Abstract 2256: Myocardial Blood Flow and Viability in Children With Transpositon of the Great Arteries After Arterial Switch Operation Assessed With Magnetic Resonance Imaging
Introduction: Coronary complications represent an important risk factor for sudden cardiac death and infarction late after arterial switch operation (ASO) in children with transposition of the great arteries (TGA). Therefore, we sought to investigate regional myocardial blood flow distribution and viability in TGA pts using cardiac magnetic resonance (CMR).
Methods: In 32 TGA patients post ASO (age: 12,4 ±5,3 yrs) CMR first-pass perfusion imaging (0.03 mmol/kg Gd-DTPA; TR/TE/α=2.6/1.1/20°) and late gadolinium enhancement (LDE) imaging for viability assessment using an ECG triggered 3D inversion recovery sequence (TR/TE/α= 3.7/1.8/15°) was applied using a 3 Tesla MR-scanner (Philips, Achieva).

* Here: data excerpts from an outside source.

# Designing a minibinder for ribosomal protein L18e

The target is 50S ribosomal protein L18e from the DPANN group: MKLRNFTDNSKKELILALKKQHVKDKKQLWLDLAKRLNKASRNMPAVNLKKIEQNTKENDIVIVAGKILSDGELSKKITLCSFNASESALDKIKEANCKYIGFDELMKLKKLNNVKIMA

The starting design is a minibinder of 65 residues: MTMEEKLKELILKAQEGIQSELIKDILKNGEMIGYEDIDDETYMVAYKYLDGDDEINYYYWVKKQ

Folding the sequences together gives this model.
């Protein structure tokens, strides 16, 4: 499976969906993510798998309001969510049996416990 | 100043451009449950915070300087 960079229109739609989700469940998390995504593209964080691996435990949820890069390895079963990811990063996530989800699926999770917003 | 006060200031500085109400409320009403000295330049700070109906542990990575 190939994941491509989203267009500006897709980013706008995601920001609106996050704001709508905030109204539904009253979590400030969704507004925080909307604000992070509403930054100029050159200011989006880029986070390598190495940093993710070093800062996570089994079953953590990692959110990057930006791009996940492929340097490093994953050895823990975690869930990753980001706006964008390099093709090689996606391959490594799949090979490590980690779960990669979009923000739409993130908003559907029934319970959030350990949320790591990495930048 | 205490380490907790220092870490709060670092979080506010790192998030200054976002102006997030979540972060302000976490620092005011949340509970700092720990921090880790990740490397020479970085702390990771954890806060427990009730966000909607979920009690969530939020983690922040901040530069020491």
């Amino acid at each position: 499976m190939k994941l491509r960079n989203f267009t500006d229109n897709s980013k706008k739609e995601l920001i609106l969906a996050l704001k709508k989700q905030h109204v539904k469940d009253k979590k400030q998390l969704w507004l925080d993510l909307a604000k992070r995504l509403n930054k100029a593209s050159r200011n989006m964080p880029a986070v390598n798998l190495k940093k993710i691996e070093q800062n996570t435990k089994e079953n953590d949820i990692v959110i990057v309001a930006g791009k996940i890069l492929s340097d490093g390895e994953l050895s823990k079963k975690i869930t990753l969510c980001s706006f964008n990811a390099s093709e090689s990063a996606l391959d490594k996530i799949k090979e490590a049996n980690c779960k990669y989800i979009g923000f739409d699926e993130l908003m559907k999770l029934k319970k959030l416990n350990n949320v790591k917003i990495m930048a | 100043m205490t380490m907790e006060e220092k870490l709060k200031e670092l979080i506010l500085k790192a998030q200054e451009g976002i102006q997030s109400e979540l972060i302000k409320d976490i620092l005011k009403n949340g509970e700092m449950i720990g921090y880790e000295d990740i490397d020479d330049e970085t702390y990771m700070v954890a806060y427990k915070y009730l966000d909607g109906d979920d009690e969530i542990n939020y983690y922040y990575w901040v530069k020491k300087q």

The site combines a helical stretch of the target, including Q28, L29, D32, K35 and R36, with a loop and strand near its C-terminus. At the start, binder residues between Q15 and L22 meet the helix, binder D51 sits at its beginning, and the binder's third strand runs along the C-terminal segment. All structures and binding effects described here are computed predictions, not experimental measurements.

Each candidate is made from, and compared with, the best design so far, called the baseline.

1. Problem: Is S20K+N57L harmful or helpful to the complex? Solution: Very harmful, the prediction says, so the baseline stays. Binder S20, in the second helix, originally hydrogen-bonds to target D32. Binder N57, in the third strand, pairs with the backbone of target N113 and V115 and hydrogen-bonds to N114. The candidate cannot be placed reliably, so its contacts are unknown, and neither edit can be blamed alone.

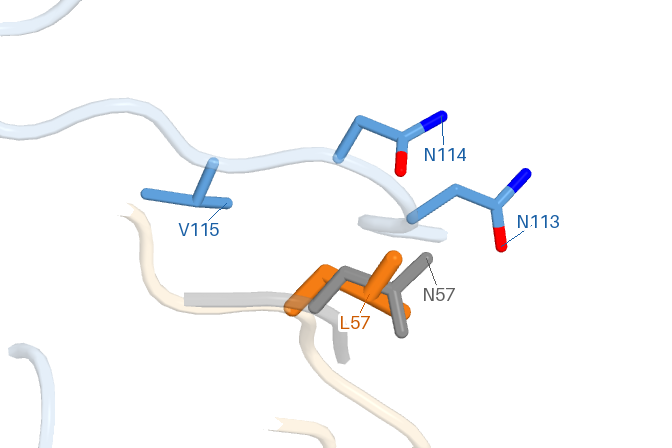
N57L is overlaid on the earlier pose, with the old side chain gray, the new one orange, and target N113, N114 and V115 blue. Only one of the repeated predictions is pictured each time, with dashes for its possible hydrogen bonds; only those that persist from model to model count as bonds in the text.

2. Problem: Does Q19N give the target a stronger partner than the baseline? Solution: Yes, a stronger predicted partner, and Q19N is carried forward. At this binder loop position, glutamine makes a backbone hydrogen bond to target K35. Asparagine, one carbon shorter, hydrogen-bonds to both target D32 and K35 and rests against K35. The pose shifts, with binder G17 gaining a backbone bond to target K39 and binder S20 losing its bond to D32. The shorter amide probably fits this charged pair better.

These findings were compared to regional wall motion measurements from short axis cine imaging. Seventeen age and gender- matched heart healthy children who underwent MRI for neurological indications served as controls. Seven TGA pts were suspicious of or known to have coronary artery stenosis or occlusion. Quantitative myocardial blood flow at rest and stress (Adenosin 140 mcg/kg/min) was calculated in 6 LV segments per slice (2–3 slices/pt) using a model independent deconvolution. CMR results were compared to conventional x-ray guided coronary angiography in all pts.
Results: In 6 patients myocardial stress blood flow was significantly reduced at stress due to an occlusion of the left coronary artery (LCA) in 4, and a hypoplastic left anterior descending artery in 2. Scar tissue (i.e. LGE) was detected in the antero-septal region of 2 pts with an occluded LCA. One of those patients (14 yr female) received minimal invasive coronary artery bypass surgery and one pt (22 yr male) a conventional mammary artery bypass. Myocardial perfusion reserve (MPR=hyperemic: resting flow) in pts with morphological normal coronary arteries (n=25) was significantly reduced as compared to heart healthy children (2,6 ±0,7 vs 3,4 ±0,9; p<0.05).
Conclusions: In children post arterial switch operation myocardial ischemia and scar tissue can be detected with CMR to guide further therapy. The global impairment of coronary flow reserve in these pts, compared to healthy hearts may indicate altered vasoreactivity due to coronary reimplantation.